(Items from a data source)

>>>

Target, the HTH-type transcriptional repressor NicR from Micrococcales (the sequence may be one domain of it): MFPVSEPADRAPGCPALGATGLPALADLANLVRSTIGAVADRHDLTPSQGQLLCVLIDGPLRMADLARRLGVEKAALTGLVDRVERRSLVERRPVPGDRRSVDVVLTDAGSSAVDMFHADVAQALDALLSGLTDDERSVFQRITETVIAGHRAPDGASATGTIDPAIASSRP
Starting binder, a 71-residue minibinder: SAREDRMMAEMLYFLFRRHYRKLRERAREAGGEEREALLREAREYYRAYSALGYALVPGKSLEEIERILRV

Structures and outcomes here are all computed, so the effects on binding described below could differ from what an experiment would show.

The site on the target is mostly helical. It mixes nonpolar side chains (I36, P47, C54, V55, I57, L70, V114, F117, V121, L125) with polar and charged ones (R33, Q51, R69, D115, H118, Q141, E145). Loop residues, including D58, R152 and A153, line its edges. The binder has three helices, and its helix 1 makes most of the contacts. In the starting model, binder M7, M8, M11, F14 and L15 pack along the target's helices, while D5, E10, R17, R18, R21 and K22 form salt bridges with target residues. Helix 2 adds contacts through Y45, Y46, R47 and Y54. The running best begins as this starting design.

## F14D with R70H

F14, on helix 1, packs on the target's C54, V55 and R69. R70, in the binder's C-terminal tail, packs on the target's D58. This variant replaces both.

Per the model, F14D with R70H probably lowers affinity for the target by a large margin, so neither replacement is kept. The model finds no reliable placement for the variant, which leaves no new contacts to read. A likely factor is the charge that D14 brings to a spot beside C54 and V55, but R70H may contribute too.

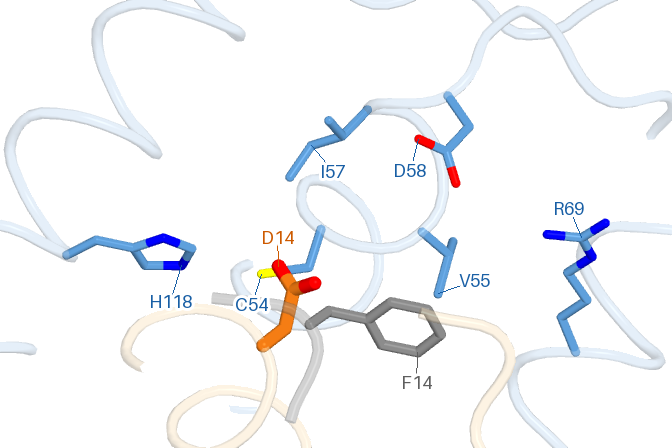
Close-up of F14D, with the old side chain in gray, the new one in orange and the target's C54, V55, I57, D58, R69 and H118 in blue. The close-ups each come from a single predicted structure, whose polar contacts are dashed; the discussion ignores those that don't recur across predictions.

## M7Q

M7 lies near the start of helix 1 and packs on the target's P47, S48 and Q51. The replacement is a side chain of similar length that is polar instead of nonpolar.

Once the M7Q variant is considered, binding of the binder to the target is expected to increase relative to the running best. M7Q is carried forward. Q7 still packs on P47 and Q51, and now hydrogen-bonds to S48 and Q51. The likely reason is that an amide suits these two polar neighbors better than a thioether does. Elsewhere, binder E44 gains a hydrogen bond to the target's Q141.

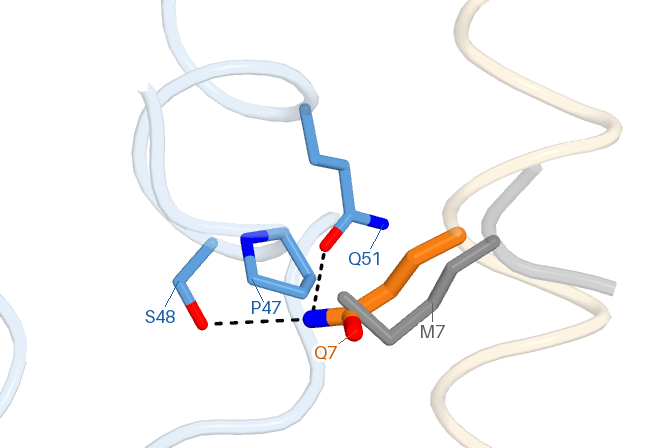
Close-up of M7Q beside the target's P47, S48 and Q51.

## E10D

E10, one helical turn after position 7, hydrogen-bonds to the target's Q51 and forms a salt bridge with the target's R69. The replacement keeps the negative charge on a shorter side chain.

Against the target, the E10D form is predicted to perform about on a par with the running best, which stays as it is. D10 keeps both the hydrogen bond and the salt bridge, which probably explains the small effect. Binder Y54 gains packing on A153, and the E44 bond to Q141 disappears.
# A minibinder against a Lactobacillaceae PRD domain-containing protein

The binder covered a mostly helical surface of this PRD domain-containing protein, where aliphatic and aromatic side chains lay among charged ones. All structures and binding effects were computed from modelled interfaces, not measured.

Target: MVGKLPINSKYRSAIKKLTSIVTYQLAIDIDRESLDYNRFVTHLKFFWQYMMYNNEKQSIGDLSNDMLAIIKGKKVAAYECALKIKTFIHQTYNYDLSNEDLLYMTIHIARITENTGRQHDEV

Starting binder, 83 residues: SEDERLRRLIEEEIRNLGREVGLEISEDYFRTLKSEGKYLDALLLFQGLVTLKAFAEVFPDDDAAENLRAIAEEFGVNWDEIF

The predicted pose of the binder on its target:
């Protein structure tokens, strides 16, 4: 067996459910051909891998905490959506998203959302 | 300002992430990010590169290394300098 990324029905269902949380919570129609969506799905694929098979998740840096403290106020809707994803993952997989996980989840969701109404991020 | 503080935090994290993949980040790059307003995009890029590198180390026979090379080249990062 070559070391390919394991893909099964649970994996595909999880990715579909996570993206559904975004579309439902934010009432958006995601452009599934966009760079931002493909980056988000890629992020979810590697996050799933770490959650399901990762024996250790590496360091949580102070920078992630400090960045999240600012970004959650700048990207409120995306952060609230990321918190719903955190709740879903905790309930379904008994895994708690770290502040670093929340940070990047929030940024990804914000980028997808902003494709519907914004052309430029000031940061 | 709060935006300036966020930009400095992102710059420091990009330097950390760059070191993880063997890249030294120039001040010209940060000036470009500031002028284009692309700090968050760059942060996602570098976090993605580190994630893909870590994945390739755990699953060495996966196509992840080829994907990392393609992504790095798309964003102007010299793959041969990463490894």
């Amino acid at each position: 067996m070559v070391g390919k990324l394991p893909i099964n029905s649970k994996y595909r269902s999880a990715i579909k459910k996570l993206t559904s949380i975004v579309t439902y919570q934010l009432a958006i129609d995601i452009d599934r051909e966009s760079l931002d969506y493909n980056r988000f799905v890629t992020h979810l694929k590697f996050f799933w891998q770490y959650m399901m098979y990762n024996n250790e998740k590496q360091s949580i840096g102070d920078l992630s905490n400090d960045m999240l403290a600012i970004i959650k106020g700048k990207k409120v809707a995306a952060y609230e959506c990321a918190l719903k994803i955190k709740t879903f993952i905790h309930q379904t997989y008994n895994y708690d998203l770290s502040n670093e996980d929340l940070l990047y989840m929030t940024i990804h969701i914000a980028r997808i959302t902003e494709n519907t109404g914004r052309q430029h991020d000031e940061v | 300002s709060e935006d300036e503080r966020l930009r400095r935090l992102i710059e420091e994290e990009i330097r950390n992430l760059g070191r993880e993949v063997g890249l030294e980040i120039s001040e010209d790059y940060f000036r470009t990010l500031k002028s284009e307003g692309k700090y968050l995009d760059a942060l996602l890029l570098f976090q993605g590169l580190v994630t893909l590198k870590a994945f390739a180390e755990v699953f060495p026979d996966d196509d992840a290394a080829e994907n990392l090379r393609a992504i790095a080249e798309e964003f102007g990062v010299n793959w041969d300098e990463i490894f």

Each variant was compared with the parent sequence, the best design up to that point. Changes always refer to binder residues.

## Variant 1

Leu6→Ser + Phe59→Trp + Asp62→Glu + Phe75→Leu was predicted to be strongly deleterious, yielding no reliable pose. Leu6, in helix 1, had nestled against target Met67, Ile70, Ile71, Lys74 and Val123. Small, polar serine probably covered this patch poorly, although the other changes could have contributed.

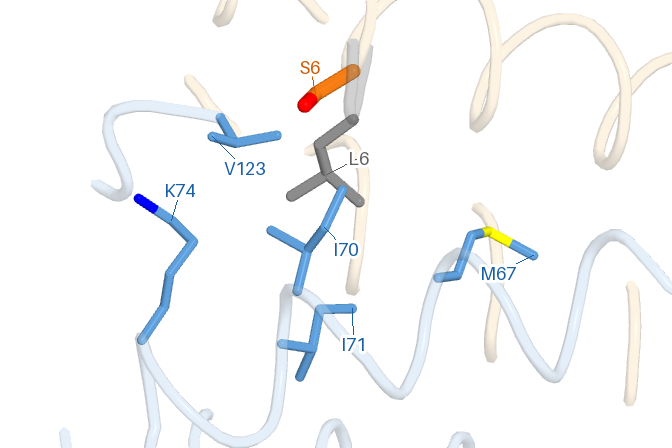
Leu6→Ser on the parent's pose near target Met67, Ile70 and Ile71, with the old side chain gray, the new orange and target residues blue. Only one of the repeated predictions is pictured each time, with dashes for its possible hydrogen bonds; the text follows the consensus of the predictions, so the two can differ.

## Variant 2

<<<

GOAL OF THE EXERCISE: Write out every record above exactly as it stands, but leave out the pictures.

ANSWER BOX:
Target, the HTH-type transcriptional repressor NicR from Micrococcales (the sequence may be one domain of it): MFPVSEPADRAPGCPALGATGLPALADLANLVRSTIGAVADRHDLTPSQGQLLCVLIDGPLRMADLARRLGVEKAALTGLVDRVERRSLVERRPVPGDRRSVDVVLTDAGSSAVDMFHADVAQALDALLSGLTDDERSVFQRITETVIAGHRAPDGASATGTIDPAIASSRP
Starting binder, a 71-residue minibinder: SAREDRMMAEMLYFLFRRHYRKLRERAREAGGEEREALLREAREYYRAYSALGYALVPGKSLEEIERILRV

Structures and outcomes here are all computed, so the effects on binding described below could differ from what an experiment would show.

The site on the target is mostly helical. It mixes nonpolar side chains (I36, P47, C54, V55, I57, L70, V114, F117, V121, L125) with polar and charged ones (R33, Q51, R69, D115, H118, Q141, E145). Loop residues, including D58, R152 and A153, line its edges. The binder has three helices, and its helix 1 makes most of the contacts. In the starting model, binder M7, M8, M11, F14 and L15 pack along the target's helices, while D5, E10, R17, R18, R21 and K22 form salt bridges with target residues. Helix 2 adds contacts through Y45, Y46, R47 and Y54. The running best begins as this starting design.

## F14D with R70H

F14, on helix 1, packs on the target's C54, V55 and R69. R70, in the binder's C-terminal tail, packs on the target's D58. This variant replaces both.

Per the model, F14D with R70H probably lowers affinity for the target by a large margin, so neither replacement is kept. The model finds no reliable placement for the variant, which leaves no new contacts to read. A likely factor is the charge that D14 brings to a spot beside C54 and V55, but R70H may contribute too.

Close-up of F14D, with the old side chain in gray, the new one in orange and the target's C54, V55, I57, D58, R69 and H118 in blue. The close-ups each come from a single predicted structure, whose polar contacts are dashed; the discussion ignores those that don't recur across predictions.

## M7Q

M7 lies near the start of helix 1 and packs on the target's P47, S48 and Q51. The replacement is a side chain of similar length that is polar instead of nonpolar.

Once the M7Q variant is considered, binding of the binder to the target is expected to increase relative to the running best. M7Q is carried forward. Q7 still packs on P47 and Q51, and now hydrogen-bonds to S48 and Q51. The likely reason is that an amide suits these two polar neighbors better than a thioether does. Elsewhere, binder E44 gains a hydrogen bond to the target's Q141.

Close-up of M7Q beside the target's P47, S48 and Q51.

## E10D

E10, one helical turn after position 7, hydrogen-bonds to the target's Q51 and forms a salt bridge with the target's R69. The replacement keeps the negative charge on a shorter side chain.

Against the target, the E10D form is predicted to perform about on a par with the running best, which stays as it is. D10 keeps both the hydrogen bond and the salt bridge, which probably explains the small effect. Binder Y54 gains packing on A153, and the E44 bond to Q141 disappears.
# A minibinder against a Lactobacillaceae PRD domain-containing protein

The binder covered a mostly helical surface of this PRD domain-containing protein, where aliphatic and aromatic side chains lay among charged ones. All structures and binding effects were computed from modelled interfaces, not measured.

Target: MVGKLPINSKYRSAIKKLTSIVTYQLAIDIDRESLDYNRFVTHLKFFWQYMMYNNEKQSIGDLSNDMLAIIKGKKVAAYECALKIKTFIHQTYNYDLSNEDLLYMTIHIARITENTGRQHDEV

Starting binder, 83 residues: SEDERLRRLIEEEIRNLGREVGLEISEDYFRTLKSEGKYLDALLLFQGLVTLKAFAEVFPDDDAAENLRAIAEEFGVNWDEIF

The predicted pose of the binder on its target:
């Protein structure tokens, strides 16, 4: 067996459910051909891998905490959506998203959302 | 300002992430990010590169290394300098 990324029905269902949380919570129609969506799905694929098979998740840096403290106020809707994803993952997989996980989840969701109404991020 | 503080935090994290993949980040790059307003995009890029590198180390026979090379080249990062 070559070391390919394991893909099964649970994996595909999880990715579909996570993206559904975004579309439902934010009432958006995601452009599934966009760079931002493909980056988000890629992020979810590697996050799933770490959650399901990762024996250790590496360091949580102070920078992630400090960045999240600012970004959650700048990207409120995306952060609230990321918190719903955190709740879903905790309930379904008994895994708690770290502040670093929340940070990047929030940024990804914000980028997808902003494709519907914004052309430029000031940061 | 709060935006300036966020930009400095992102710059420091990009330097950390760059070191993880063997890249030294120039001040010209940060000036470009500031002028284009692309700090968050760059942060996602570098976090993605580190994630893909870590994945390739755990699953060495996966196509992840080829994907990392393609992504790095798309964003102007010299793959041969990463490894």
């Amino acid at each position: 067996m070559v070391g390919k990324l394991p893909i099964n029905s649970k994996y595909r269902s999880a990715i579909k459910k996570l993206t559904s949380i975004v579309t439902y919570q934010l009432a958006i129609d995601i452009d599934r051909e966009s760079l931002d969506y493909n980056r988000f799905v890629t992020h979810l694929k590697f996050f799933w891998q770490y959650m399901m098979y990762n024996n250790e998740k590496q360091s949580i840096g102070d920078l992630s905490n400090d960045m999240l403290a600012i970004i959650k106020g700048k990207k409120v809707a995306a952060y609230e959506c990321a918190l719903k994803i955190k709740t879903f993952i905790h309930q379904t997989y008994n895994y708690d998203l770290s502040n670093e996980d929340l940070l990047y989840m929030t940024i990804h969701i914000a980028r997808i959302t902003e494709n519907t109404g914004r052309q430029h991020d000031e940061v | 300002s709060e935006d300036e503080r966020l930009r400095r935090l992102i710059e420091e994290e990009i330097r950390n992430l760059g070191r993880e993949v063997g890249l030294e980040i120039s001040e010209d790059y940060f000036r470009t990010l500031k002028s284009e307003g692309k700090y968050l995009d760059a942060l996602l890029l570098f976090q993605g590169l580190v994630t893909l590198k870590a994945f390739a180390e755990v699953f060495p026979d996966d196509d992840a290394a080829e994907n990392l090379r393609a992504i790095a080249e798309e964003f102007g990062v010299n793959w041969d300098e990463i490894f």

Each variant was compared with the parent sequence, the best design up to that point. Changes always refer to binder residues.

## Variant 1

Leu6→Ser + Phe59→Trp + Asp62→Glu + Phe75→Leu was predicted to be strongly deleterious, yielding no reliable pose. Leu6, in helix 1, had nestled against target Met67, Ile70, Ile71, Lys74 and Val123. Small, polar serine probably covered this patch poorly, although the other changes could have contributed.

Leu6→Ser on the parent's pose near target Met67, Ile70 and Ile71, with the old side chain gray, the new orange and target residues blue. Only one of the repeated predictions is pictured each time, with dashes for its possible hydrogen bonds; the text follows the consensus of the predictions, so the two can differ.

## Variant 2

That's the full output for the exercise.